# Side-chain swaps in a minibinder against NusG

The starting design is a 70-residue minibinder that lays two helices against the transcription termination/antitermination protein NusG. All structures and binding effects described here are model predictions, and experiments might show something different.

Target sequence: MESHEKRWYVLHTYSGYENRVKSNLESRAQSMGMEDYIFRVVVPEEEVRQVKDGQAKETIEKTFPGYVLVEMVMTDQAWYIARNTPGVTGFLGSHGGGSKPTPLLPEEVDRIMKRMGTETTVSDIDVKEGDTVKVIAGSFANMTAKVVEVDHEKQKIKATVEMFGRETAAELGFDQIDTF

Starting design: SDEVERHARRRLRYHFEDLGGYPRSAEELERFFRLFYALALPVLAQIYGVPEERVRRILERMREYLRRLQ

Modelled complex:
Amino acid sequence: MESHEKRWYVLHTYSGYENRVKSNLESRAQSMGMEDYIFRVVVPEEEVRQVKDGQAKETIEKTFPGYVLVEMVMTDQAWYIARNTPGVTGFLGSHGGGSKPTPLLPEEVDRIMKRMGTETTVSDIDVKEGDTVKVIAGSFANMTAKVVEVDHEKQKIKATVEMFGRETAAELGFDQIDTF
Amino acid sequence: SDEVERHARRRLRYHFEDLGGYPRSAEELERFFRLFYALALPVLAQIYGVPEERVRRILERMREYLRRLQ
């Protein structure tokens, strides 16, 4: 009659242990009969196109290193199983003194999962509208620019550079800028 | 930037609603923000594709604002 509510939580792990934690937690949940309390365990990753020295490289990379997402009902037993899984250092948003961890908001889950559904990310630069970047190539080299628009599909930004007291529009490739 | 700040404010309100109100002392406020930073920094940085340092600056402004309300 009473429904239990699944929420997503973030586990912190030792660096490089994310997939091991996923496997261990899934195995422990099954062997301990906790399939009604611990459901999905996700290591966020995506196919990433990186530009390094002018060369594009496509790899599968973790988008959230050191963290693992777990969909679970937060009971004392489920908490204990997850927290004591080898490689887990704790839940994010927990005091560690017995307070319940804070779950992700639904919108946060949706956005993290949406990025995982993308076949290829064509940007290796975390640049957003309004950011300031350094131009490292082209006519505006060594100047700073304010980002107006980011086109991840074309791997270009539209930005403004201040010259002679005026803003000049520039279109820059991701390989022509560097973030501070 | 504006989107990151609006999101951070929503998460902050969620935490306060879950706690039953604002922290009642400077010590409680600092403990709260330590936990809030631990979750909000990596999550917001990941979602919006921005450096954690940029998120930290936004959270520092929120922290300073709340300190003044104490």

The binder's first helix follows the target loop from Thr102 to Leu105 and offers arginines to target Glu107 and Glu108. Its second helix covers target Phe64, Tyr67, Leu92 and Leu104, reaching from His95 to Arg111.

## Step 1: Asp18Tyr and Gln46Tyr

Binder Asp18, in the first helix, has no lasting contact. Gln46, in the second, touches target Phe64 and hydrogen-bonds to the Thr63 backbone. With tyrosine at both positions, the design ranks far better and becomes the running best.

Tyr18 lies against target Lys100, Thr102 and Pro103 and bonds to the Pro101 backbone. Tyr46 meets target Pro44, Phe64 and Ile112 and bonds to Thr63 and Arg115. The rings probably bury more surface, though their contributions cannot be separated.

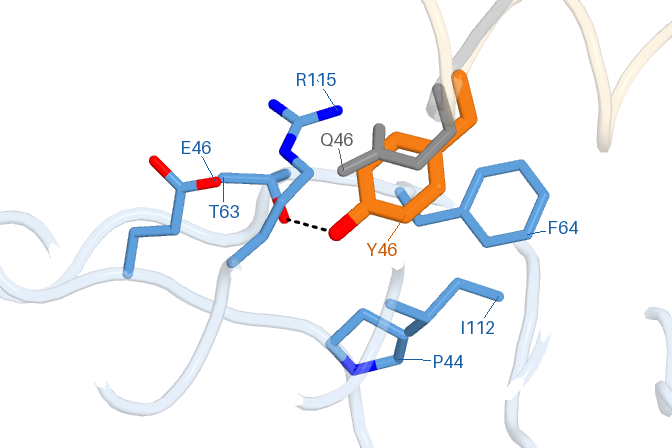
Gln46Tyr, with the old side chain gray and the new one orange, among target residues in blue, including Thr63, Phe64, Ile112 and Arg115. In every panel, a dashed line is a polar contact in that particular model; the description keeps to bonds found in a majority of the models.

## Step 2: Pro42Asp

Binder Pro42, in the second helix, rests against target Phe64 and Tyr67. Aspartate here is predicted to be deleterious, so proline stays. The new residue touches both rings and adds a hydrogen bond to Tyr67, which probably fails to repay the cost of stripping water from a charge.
☆ ☆ ☆
None of the pictures should be kept; reproduce all the remaining material exactly.

# Side-chain swaps in a minibinder against NusG

The starting design is a 70-residue minibinder that lays two helices against the transcription termination/antitermination protein NusG. All structures and binding effects described here are model predictions, and experiments might show something different.

Target sequence: MESHEKRWYVLHTYSGYENRVKSNLESRAQSMGMEDYIFRVVVPEEEVRQVKDGQAKETIEKTFPGYVLVEMVMTDQAWYIARNTPGVTGFLGSHGGGSKPTPLLPEEVDRIMKRMGTETTVSDIDVKEGDTVKVIAGSFANMTAKVVEVDHEKQKIKATVEMFGRETAAELGFDQIDTF

Starting design: SDEVERHARRRLRYHFEDLGGYPRSAEELERFFRLFYALALPVLAQIYGVPEERVRRILERMREYLRRLQ

Modelled complex:
Amino acid sequence: MESHEKRWYVLHTYSGYENRVKSNLESRAQSMGMEDYIFRVVVPEEEVRQVKDGQAKETIEKTFPGYVLVEMVMTDQAWYIARNTPGVTGFLGSHGGGSKPTPLLPEEVDRIMKRMGTETTVSDIDVKEGDTVKVIAGSFANMTAKVVEVDHEKQKIKATVEMFGRETAAELGFDQIDTF
Amino acid sequence: SDEVERHARRRLRYHFEDLGGYPRSAEELERFFRLFYALALPVLAQIYGVPEERVRRILERMREYLRRLQ
């Protein structure tokens, strides 16, 4: 009659242990009969196109290193199983003194999962509208620019550079800028 | 930037609603923000594709604002 509510939580792990934690937690949940309390365990990753020295490289990379997402009902037993899984250092948003961890908001889950559904990310630069970047190539080299628009599909930004007291529009490739 | 700040404010309100109100002392406020930073920094940085340092600056402004309300 009473429904239990699944929420997503973030586990912190030792660096490089994310997939091991996923496997261990899934195995422990099954062997301990906790399939009604611990459901999905996700290591966020995506196919990433990186530009390094002018060369594009496509790899599968973790988008959230050191963290693992777990969909679970937060009971004392489920908490204990997850927290004591080898490689887990704790839940994010927990005091560690017995307070319940804070779950992700639904919108946060949706956005993290949406990025995982993308076949290829064509940007290796975390640049957003309004950011300031350094131009490292082209006519505006060594100047700073304010980002107006980011086109991840074309791997270009539209930005403004201040010259002679005026803003000049520039279109820059991701390989022509560097973030501070 | 504006989107990151609006999101951070929503998460902050969620935490306060879950706690039953604002922290009642400077010590409680600092403990709260330590936990809030631990979750909000990596999550917001990941979602919006921005450096954690940029998120930290936004959270520092929120922290300073709340300190003044104490």

The binder's first helix follows the target loop from Thr102 to Leu105 and offers arginines to target Glu107 and Glu108. Its second helix covers target Phe64, Tyr67, Leu92 and Leu104, reaching from His95 to Arg111.

## Step 1: Asp18Tyr and Gln46Tyr

Binder Asp18, in the first helix, has no lasting contact. Gln46, in the second, touches target Phe64 and hydrogen-bonds to the Thr63 backbone. With tyrosine at both positions, the design ranks far better and becomes the running best.

Tyr18 lies against target Lys100, Thr102 and Pro103 and bonds to the Pro101 backbone. Tyr46 meets target Pro44, Phe64 and Ile112 and bonds to Thr63 and Arg115. The rings probably bury more surface, though their contributions cannot be separated.

Gln46Tyr, with the old side chain gray and the new one orange, among target residues in blue, including Thr63, Phe64, Ile112 and Arg115. In every panel, a dashed line is a polar contact in that particular model; the description keeps to bonds found in a majority of the models.

## Step 2: Pro42Asp

Binder Pro42, in the second helix, rests against target Phe64 and Tyr67. Aspartate here is predicted to be deleterious, so proline stays. The new residue touches both rings and adds a hydrogen bond to Tyr67, which probably fails to repay the cost of stripping water from a charge.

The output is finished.